Improving the sensitivity by interface passivation.

(a) Variation of MoS2 sensitivity as a function of interface trap densities at top surface of MoS2 for different PSA concentrations (with Dit,bot = 8 × 1011 eV−1cm−2)) b) Variation of MoS2 sensitivity as a function of interface trap density at MoS2-oxide interface (with Nit,top = 4 × 1010 eV−1cm−2) for different PSA concentrations: 1 pg/mL (Green), 10 pg/mL (Blue), 100 pg/mL (Lime), 1 ng/mL (Brown), 10 ng/mL (Magenta).

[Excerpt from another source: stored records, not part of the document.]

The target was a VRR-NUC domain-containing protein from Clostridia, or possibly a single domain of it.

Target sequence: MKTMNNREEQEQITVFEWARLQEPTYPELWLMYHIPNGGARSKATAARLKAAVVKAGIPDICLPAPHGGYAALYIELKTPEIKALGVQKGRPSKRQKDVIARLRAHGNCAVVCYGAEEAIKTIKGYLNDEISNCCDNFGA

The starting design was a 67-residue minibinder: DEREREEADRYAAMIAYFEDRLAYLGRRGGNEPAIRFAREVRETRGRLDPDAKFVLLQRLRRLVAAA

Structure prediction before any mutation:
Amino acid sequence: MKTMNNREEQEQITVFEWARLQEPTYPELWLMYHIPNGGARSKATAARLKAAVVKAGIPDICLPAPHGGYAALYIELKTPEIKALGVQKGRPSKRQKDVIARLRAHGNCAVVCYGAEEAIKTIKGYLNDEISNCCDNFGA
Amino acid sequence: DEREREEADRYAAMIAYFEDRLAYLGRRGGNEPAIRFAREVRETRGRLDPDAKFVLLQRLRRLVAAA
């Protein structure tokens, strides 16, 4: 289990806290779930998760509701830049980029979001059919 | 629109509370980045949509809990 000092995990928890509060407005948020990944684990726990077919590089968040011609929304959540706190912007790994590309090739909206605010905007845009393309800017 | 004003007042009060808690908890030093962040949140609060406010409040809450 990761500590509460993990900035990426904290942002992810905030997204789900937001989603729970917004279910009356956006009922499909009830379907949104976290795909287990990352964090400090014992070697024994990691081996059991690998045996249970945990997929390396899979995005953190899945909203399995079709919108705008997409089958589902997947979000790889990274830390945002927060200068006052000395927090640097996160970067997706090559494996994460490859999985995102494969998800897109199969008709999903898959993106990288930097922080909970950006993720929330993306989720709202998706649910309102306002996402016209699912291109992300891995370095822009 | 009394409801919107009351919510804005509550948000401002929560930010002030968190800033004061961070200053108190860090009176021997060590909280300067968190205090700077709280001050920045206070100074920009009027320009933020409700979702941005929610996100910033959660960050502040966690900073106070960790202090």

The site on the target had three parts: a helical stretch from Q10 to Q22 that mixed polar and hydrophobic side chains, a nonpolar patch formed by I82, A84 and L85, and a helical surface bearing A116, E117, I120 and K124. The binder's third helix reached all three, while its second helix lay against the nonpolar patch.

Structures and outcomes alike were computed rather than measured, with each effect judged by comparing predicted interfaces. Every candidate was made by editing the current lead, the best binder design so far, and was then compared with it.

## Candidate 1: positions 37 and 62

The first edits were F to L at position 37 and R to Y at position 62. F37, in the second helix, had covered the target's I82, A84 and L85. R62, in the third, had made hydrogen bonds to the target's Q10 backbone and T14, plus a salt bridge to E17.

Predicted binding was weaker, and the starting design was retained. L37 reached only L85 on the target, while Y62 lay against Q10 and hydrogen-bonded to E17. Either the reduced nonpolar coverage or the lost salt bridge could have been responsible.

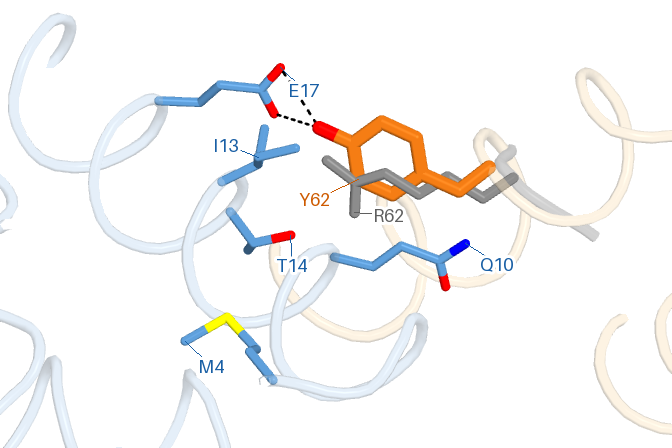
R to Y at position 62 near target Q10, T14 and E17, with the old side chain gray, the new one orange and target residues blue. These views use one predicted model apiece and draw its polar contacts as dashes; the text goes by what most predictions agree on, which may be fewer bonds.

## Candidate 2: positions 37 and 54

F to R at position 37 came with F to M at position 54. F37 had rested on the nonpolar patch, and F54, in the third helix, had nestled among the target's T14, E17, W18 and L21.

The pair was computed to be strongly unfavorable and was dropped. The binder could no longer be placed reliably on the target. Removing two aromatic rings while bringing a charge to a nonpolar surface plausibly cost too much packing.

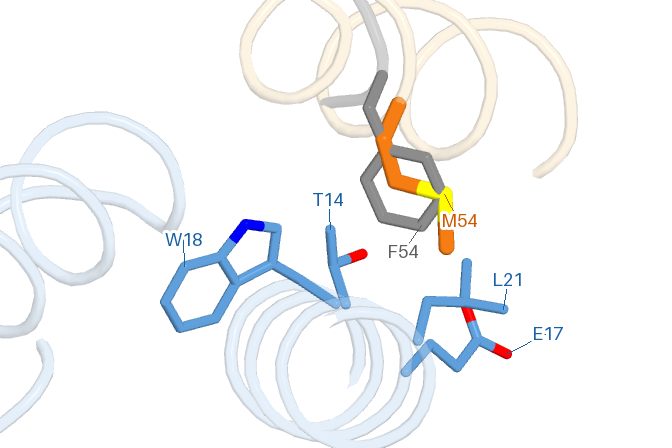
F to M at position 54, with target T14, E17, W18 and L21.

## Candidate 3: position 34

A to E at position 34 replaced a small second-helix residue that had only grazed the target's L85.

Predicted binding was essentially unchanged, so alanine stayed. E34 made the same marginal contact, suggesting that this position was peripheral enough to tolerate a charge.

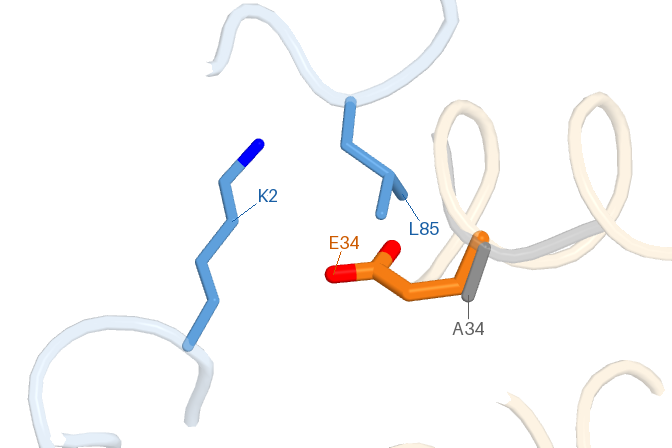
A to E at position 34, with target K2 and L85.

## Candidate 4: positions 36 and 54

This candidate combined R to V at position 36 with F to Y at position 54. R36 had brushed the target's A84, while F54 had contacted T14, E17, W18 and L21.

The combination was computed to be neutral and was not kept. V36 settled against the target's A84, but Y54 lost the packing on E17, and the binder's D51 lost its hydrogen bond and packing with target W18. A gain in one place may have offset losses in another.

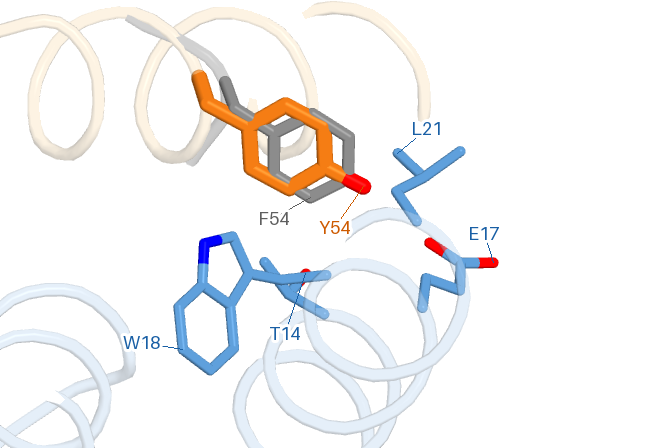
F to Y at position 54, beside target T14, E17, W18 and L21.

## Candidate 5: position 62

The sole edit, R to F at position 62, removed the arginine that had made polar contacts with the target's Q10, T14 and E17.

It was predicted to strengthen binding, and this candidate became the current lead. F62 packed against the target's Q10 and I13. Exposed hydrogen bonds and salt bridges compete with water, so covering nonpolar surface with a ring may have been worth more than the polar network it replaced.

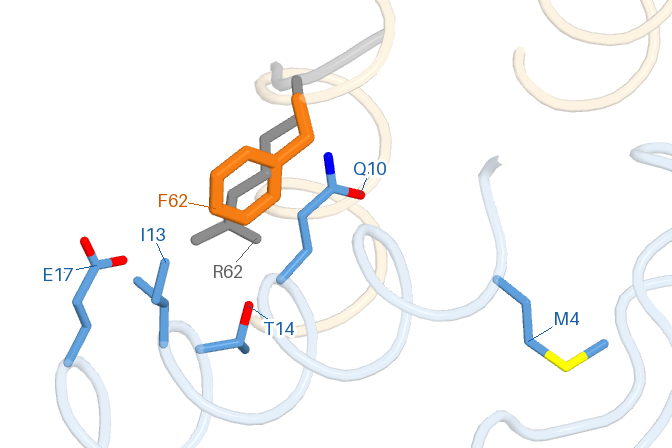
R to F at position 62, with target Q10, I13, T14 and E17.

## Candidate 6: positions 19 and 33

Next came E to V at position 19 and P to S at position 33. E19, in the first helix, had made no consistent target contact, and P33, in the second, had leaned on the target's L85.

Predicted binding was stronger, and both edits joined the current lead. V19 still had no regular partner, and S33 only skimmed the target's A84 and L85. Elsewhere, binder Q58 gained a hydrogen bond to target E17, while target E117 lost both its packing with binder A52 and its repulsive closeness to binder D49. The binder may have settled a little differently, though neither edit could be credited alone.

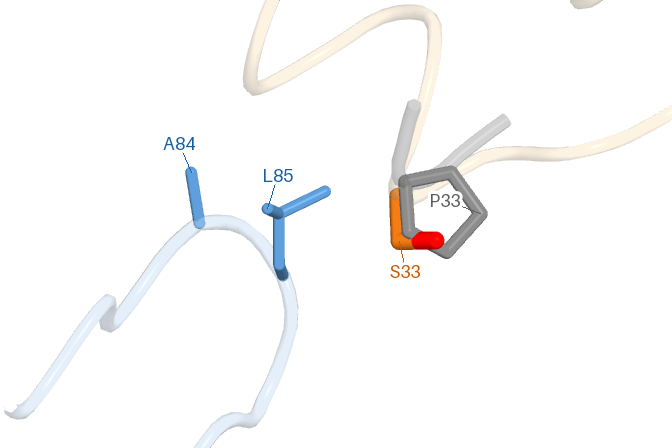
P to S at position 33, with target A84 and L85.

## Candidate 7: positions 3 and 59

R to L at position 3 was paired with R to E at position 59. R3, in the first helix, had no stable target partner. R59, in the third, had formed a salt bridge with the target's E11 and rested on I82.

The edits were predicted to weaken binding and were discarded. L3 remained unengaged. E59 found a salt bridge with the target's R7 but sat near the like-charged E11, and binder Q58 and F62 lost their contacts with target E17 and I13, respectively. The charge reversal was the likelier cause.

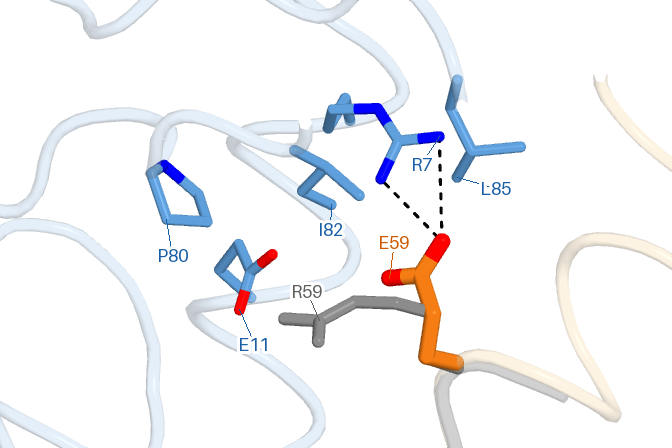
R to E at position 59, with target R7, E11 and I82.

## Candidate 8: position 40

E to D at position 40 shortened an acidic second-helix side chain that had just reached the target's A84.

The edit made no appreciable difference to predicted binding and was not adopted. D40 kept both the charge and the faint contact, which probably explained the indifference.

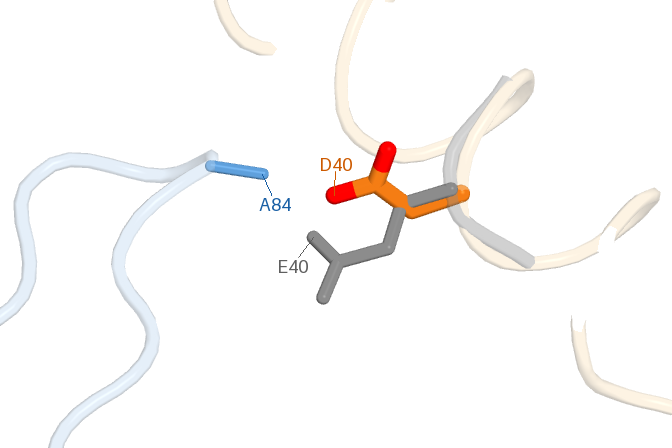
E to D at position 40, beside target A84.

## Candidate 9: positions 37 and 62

In summary, we report a comprehensive investigation on the highly sensitive biosensor platform based on multilayer MoS2 FETs to detect PSA. Our results demonstrate the successful use of MoS2 FET sensor in back-gated scheme without the need of the insulating oxide on the top of channel. The highly hydrophobic nature of the MoS2 surface allows it to serve the dual roles of the transducer and the recognition layer, with considerable improvement in sensitivity and significant simplification of device design. The absence of the oxide layer avoids the additional complexity involved in chemical treatment of the surface and hence ensures effective coupling of biomolecule charge to the channel. Our theoretical model explains the experimental results consistently and indicates that the sensitivity can be further improved through surface treatment and interface passivation. Combined with the rapid advances in large-area synthesis methods of MoS2 such as CVD, these results deliver a compelling case of potentially using multilayer MoS2 FETs as biosensors.